■ WORK INSTRUCTION
If a line in the entries contains the word "sequence", list it.

■ MATERIALS PROVIDED
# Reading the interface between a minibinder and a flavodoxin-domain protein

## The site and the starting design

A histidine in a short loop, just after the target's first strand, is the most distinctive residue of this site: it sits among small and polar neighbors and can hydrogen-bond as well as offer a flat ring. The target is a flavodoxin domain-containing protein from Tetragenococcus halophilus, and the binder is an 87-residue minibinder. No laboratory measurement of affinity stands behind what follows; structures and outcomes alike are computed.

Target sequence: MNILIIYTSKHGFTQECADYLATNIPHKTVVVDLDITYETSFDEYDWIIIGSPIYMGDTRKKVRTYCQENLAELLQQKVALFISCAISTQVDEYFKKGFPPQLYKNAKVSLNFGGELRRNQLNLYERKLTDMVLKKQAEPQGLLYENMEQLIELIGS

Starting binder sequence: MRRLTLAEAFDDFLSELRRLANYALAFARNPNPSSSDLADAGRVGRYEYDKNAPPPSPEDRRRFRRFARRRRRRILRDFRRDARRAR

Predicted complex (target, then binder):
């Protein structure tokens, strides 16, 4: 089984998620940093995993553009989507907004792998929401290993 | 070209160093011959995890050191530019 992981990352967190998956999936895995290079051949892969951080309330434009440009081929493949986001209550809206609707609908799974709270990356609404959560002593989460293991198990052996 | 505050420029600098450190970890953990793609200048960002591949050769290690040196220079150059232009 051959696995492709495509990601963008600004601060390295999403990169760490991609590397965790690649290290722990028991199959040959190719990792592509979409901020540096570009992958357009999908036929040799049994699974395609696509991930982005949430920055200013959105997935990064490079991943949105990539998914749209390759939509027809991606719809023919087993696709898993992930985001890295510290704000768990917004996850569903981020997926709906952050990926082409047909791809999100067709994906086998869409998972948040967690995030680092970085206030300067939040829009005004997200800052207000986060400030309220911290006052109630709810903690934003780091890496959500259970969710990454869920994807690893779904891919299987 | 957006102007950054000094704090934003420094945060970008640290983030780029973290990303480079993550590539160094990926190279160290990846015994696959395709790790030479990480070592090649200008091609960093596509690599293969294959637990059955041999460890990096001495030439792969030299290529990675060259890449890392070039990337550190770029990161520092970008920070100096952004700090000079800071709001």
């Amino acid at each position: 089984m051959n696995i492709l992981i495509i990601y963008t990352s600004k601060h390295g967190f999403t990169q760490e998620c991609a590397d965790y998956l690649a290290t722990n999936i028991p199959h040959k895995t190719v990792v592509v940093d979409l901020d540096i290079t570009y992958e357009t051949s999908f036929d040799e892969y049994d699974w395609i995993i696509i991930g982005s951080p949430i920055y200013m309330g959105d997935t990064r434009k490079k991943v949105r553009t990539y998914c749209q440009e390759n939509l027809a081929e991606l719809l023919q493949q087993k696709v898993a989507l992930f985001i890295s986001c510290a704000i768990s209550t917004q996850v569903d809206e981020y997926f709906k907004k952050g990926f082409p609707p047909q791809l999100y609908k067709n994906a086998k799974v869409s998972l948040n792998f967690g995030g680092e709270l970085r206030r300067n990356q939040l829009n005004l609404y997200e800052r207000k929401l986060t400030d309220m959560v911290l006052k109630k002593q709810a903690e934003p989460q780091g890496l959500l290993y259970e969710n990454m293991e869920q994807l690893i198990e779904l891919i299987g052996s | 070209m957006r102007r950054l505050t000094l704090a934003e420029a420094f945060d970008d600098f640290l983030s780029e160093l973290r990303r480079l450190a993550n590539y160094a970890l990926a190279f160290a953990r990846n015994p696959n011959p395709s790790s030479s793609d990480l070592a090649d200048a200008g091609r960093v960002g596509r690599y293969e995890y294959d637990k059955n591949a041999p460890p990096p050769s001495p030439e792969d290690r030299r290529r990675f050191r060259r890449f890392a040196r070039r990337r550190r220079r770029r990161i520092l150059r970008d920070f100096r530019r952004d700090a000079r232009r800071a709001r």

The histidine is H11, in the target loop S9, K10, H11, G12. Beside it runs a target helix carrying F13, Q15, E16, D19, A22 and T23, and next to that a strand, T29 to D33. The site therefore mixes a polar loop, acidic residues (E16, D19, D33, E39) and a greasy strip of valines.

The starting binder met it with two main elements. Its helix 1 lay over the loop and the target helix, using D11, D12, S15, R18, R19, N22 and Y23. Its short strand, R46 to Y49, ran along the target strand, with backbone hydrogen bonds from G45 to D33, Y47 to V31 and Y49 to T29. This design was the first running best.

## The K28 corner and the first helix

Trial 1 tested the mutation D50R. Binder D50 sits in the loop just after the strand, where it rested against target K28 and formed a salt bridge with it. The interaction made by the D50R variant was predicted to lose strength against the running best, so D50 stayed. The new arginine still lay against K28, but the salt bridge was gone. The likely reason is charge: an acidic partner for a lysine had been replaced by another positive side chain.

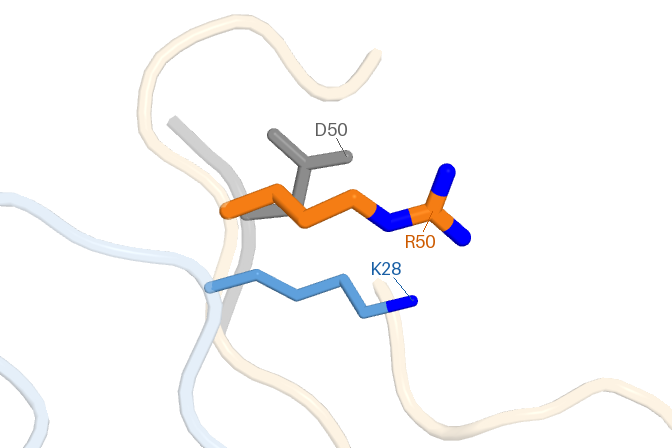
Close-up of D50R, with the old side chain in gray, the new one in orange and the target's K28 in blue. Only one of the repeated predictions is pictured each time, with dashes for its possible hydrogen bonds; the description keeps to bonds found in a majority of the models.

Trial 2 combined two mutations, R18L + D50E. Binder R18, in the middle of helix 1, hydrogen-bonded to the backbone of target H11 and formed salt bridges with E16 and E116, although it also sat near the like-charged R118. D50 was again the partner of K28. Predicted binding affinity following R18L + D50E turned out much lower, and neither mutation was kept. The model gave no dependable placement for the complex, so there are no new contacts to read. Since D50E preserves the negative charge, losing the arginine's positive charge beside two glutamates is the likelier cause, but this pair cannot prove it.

■ WRITTEN SOLUTION
Target sequence: MNILIIYTSKHGFTQECADYLATNIPHKTVVVDLDITYETSFDEYDWIIIGSPIYMGDTRKKVRTYCQENLAELLQQKVALFISCAISTQVDEYFKKGFPPQLYKNAKVSLNFGGELRRNQLNLYERKLTDMVLKKQAEPQGLLYENMEQLIELIGS
Starting binder sequence: MRRLTLAEAFDDFLSELRRLANYALAFARNPNPSSSDLADAGRVGRYEYDKNAPPPSPEDRRRFRRFARRRRRRILRDFRRDARRAR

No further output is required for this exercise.